• Data for analysis
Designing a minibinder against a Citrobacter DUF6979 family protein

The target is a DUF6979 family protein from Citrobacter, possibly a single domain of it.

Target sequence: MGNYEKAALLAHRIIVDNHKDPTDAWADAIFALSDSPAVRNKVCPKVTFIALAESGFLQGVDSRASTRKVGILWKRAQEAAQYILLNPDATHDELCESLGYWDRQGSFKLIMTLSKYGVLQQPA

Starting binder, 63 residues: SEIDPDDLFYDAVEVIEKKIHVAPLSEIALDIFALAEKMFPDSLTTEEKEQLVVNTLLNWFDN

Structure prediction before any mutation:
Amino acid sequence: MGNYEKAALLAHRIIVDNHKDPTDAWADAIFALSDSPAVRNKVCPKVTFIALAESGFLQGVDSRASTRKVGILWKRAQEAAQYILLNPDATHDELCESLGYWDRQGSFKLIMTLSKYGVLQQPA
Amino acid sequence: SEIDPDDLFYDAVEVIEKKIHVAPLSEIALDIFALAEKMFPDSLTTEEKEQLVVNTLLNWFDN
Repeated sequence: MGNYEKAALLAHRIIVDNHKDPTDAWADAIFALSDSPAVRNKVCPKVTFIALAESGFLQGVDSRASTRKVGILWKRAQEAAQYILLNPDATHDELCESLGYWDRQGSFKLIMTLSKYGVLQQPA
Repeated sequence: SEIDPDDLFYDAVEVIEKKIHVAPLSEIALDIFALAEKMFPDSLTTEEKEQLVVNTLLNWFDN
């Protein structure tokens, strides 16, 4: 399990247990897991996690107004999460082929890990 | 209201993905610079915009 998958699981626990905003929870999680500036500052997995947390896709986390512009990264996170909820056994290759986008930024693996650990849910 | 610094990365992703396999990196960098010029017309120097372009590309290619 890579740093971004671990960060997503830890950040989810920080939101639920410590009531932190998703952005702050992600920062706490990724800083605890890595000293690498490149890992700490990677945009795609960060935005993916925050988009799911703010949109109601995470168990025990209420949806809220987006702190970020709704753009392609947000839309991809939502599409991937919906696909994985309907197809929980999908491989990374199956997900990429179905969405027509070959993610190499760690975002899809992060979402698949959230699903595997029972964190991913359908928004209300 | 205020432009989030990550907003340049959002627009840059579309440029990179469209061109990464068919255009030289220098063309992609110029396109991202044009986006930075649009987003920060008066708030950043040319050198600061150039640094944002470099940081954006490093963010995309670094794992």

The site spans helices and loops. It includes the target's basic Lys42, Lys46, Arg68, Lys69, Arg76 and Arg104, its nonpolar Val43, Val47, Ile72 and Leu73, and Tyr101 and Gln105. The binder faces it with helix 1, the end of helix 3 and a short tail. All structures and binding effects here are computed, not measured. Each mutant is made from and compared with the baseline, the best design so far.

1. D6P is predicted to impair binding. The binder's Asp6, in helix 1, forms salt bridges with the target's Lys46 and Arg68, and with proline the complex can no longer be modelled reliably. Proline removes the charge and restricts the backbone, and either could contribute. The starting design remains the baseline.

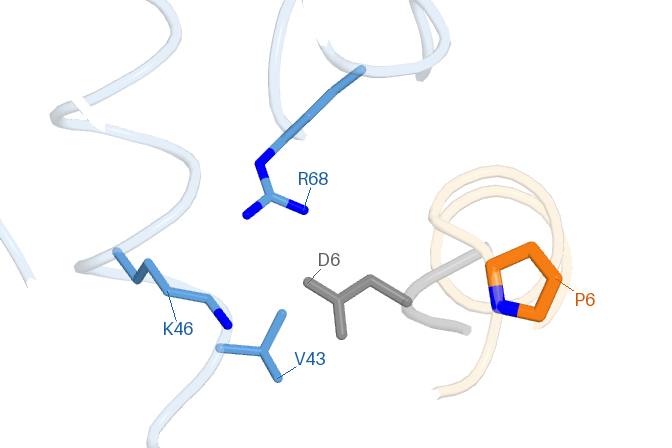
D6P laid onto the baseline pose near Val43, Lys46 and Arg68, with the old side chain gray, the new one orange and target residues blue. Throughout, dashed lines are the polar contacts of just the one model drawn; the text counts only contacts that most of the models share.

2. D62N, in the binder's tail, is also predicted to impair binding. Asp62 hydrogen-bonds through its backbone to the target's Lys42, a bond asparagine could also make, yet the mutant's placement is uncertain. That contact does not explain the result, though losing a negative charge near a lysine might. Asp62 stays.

• Task to carry out
Once the line containing "1. D6P is predicted" is found, copy it and each line after it through the end of the entries above exactly; nothing else, and no pictures.

• Solution
1. D6P is predicted to impair binding. The binder's Asp6, in helix 1, forms salt bridges with the target's Lys46 and Arg68, and with proline the complex can no longer be modelled reliably. Proline removes the charge and restricts the backbone, and either could contribute. The starting design remains the baseline.

D6P laid onto the baseline pose near Val43, Lys46 and Arg68, with the old side chain gray, the new one orange and target residues blue. Throughout, dashed lines are the polar contacts of just the one model drawn; the text counts only contacts that most of the models share.

2. D62N, in the binder's tail, is also predicted to impair binding. Asp62 hydrogen-bonds through its backbone to the target's Lys42, a bond asparagine could also make, yet the mutant's placement is uncertain. That contact does not explain the result, though losing a negative charge near a lysine might. Asp62 stays.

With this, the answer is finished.